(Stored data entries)
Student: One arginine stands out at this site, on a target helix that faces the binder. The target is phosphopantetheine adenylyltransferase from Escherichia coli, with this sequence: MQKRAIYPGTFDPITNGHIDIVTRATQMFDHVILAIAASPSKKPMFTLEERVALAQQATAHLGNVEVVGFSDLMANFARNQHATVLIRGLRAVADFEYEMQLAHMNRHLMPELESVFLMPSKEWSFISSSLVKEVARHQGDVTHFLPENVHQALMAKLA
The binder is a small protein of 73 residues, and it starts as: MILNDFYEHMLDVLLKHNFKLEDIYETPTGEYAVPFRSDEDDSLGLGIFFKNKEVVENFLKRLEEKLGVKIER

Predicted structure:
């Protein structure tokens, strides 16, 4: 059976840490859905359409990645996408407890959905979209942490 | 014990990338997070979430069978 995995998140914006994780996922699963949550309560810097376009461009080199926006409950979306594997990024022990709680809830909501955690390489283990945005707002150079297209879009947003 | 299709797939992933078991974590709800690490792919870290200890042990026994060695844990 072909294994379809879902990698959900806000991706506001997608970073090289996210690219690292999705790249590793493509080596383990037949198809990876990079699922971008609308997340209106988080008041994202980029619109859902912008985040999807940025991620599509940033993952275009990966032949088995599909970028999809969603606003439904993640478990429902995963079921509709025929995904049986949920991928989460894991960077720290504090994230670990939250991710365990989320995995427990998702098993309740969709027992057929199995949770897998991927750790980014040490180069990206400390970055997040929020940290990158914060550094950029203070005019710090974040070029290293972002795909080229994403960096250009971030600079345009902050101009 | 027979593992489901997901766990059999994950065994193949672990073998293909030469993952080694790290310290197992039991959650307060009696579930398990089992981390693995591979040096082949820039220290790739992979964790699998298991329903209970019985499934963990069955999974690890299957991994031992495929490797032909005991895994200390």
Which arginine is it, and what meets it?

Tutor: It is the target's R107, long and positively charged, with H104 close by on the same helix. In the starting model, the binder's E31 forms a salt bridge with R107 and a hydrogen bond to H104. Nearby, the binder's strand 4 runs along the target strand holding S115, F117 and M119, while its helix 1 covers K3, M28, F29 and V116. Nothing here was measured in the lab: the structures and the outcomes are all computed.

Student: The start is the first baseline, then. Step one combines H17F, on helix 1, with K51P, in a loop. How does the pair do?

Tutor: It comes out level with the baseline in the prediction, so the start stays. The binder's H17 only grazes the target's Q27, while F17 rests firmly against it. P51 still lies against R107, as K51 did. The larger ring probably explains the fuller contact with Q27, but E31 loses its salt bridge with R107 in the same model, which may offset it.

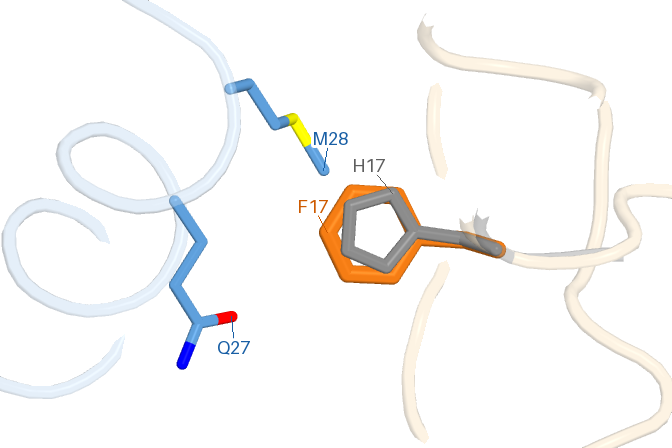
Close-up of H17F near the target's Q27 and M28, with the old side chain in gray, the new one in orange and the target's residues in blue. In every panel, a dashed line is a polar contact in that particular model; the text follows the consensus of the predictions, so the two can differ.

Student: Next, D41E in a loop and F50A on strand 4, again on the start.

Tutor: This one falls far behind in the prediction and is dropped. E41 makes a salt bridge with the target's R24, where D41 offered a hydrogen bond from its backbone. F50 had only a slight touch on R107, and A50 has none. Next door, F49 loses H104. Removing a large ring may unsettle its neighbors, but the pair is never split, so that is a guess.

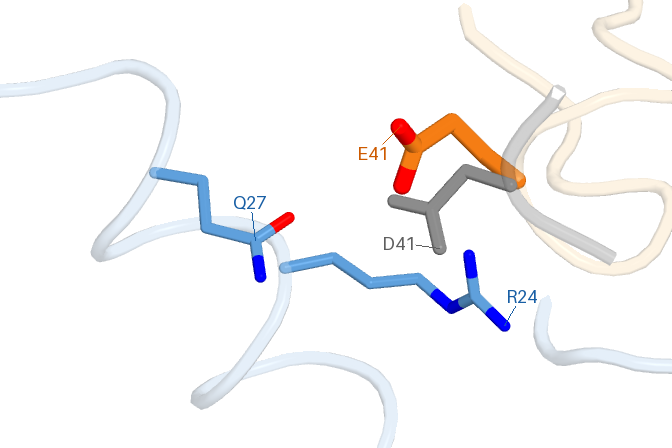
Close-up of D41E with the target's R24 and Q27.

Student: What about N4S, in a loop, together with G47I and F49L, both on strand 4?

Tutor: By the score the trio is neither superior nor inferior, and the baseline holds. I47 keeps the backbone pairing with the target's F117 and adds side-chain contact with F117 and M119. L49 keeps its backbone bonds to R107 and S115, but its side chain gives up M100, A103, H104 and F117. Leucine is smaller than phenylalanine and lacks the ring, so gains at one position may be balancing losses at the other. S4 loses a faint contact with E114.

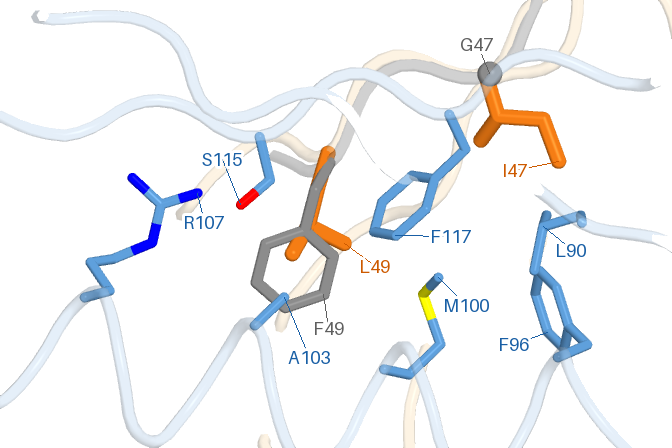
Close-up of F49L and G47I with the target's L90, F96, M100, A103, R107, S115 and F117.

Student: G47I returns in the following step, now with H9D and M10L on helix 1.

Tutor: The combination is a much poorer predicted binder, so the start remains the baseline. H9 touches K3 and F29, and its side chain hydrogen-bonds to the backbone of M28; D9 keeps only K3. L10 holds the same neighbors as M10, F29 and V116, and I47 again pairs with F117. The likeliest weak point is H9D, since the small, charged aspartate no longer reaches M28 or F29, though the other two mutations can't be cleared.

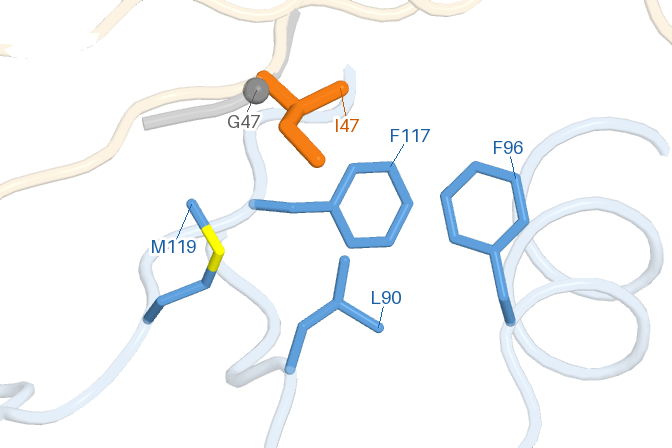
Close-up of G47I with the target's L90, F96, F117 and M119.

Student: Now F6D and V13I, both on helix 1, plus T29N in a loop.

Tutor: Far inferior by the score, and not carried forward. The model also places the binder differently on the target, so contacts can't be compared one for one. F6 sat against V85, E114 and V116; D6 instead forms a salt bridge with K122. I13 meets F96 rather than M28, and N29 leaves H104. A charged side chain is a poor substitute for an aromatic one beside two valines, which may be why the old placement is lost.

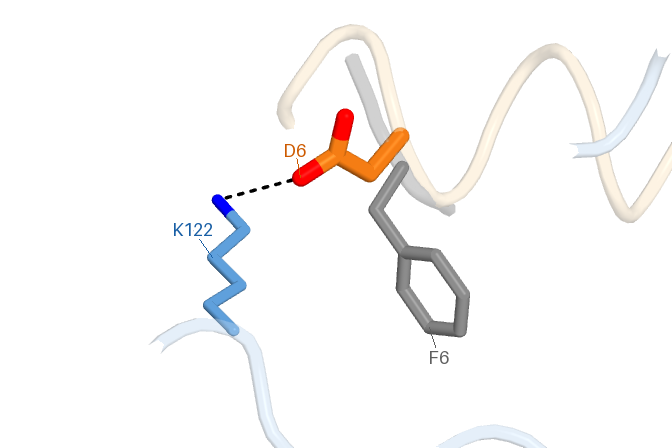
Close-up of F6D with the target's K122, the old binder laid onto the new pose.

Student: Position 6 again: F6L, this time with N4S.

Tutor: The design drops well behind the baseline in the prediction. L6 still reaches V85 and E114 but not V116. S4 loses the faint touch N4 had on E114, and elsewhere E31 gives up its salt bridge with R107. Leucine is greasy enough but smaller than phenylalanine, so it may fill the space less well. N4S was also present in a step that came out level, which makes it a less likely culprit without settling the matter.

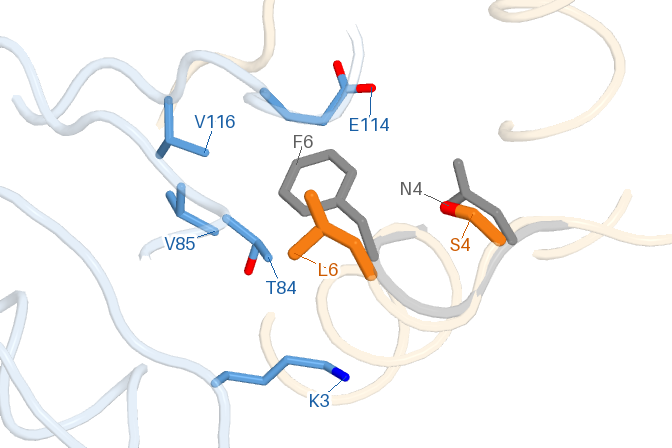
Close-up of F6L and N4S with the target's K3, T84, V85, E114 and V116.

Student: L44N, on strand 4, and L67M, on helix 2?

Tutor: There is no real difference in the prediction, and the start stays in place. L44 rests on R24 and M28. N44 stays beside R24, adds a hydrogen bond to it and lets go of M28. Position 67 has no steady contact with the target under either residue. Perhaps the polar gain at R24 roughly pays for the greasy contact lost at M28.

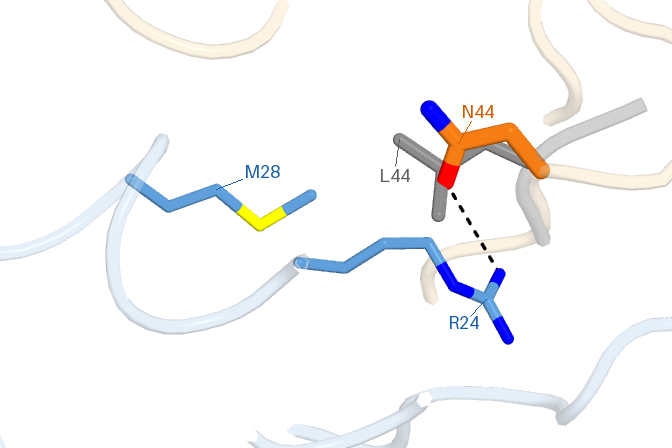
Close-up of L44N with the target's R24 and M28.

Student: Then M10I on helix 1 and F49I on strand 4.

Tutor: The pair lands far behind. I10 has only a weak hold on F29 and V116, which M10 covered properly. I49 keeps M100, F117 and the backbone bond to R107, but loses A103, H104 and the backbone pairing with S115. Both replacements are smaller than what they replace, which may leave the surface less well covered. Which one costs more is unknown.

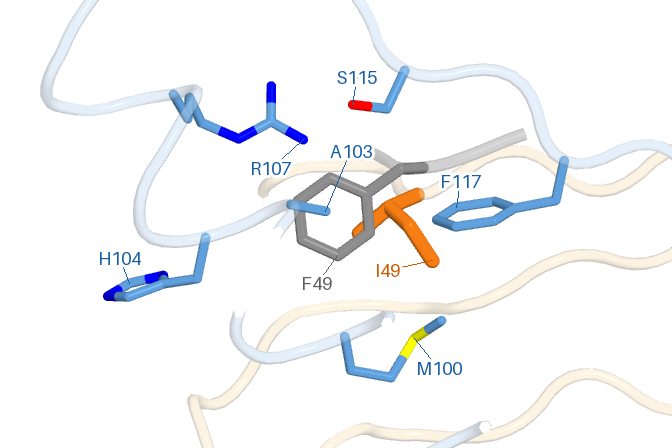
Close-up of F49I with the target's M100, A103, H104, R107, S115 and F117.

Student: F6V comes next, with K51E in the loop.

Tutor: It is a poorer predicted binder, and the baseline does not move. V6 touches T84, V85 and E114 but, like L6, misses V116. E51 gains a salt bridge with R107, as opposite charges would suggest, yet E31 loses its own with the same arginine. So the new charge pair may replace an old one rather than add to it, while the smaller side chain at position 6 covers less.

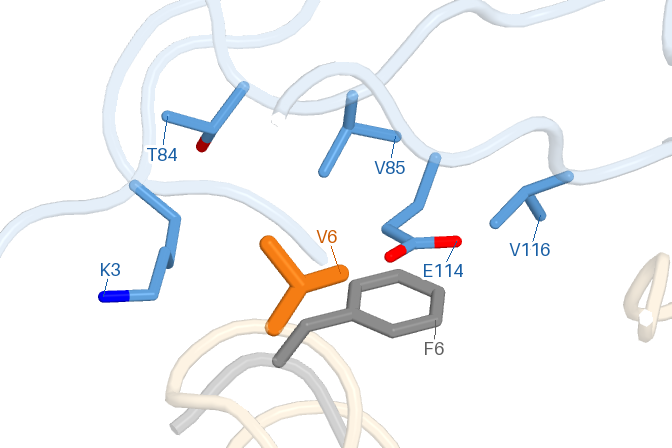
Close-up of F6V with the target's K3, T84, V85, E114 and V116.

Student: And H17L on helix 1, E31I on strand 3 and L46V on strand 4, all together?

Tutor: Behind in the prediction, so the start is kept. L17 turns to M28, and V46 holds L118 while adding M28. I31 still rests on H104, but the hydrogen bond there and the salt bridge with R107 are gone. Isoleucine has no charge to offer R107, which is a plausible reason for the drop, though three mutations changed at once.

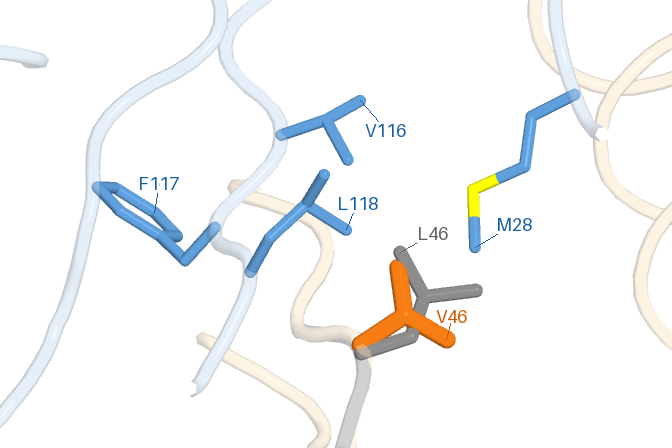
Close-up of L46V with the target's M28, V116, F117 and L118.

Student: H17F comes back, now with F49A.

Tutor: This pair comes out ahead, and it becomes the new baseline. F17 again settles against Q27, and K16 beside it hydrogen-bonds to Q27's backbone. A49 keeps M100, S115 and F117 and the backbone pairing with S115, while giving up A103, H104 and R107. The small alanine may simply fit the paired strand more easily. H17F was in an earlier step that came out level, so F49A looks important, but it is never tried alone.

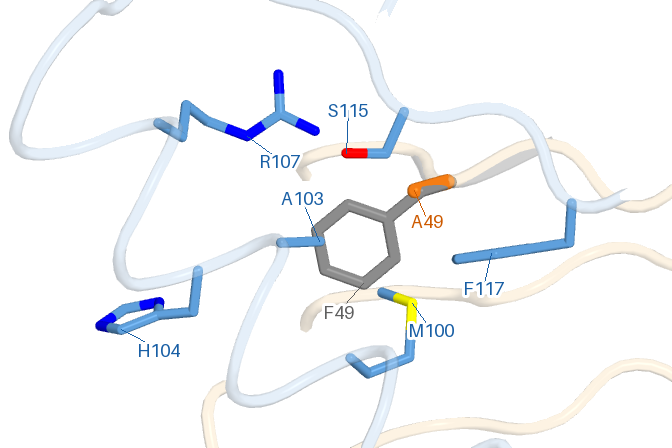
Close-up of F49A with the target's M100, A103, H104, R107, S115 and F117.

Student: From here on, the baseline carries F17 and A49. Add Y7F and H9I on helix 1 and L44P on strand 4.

## EXERCISE GOAL
From the records above, return each line that includes "together".

## TASK SOLUTION
Student: What about N4S, in a loop, together with G47I and F49L, both on strand 4?
Student: And H17L on helix 1, E31I on strand 3 and L46V on strand 4, all together?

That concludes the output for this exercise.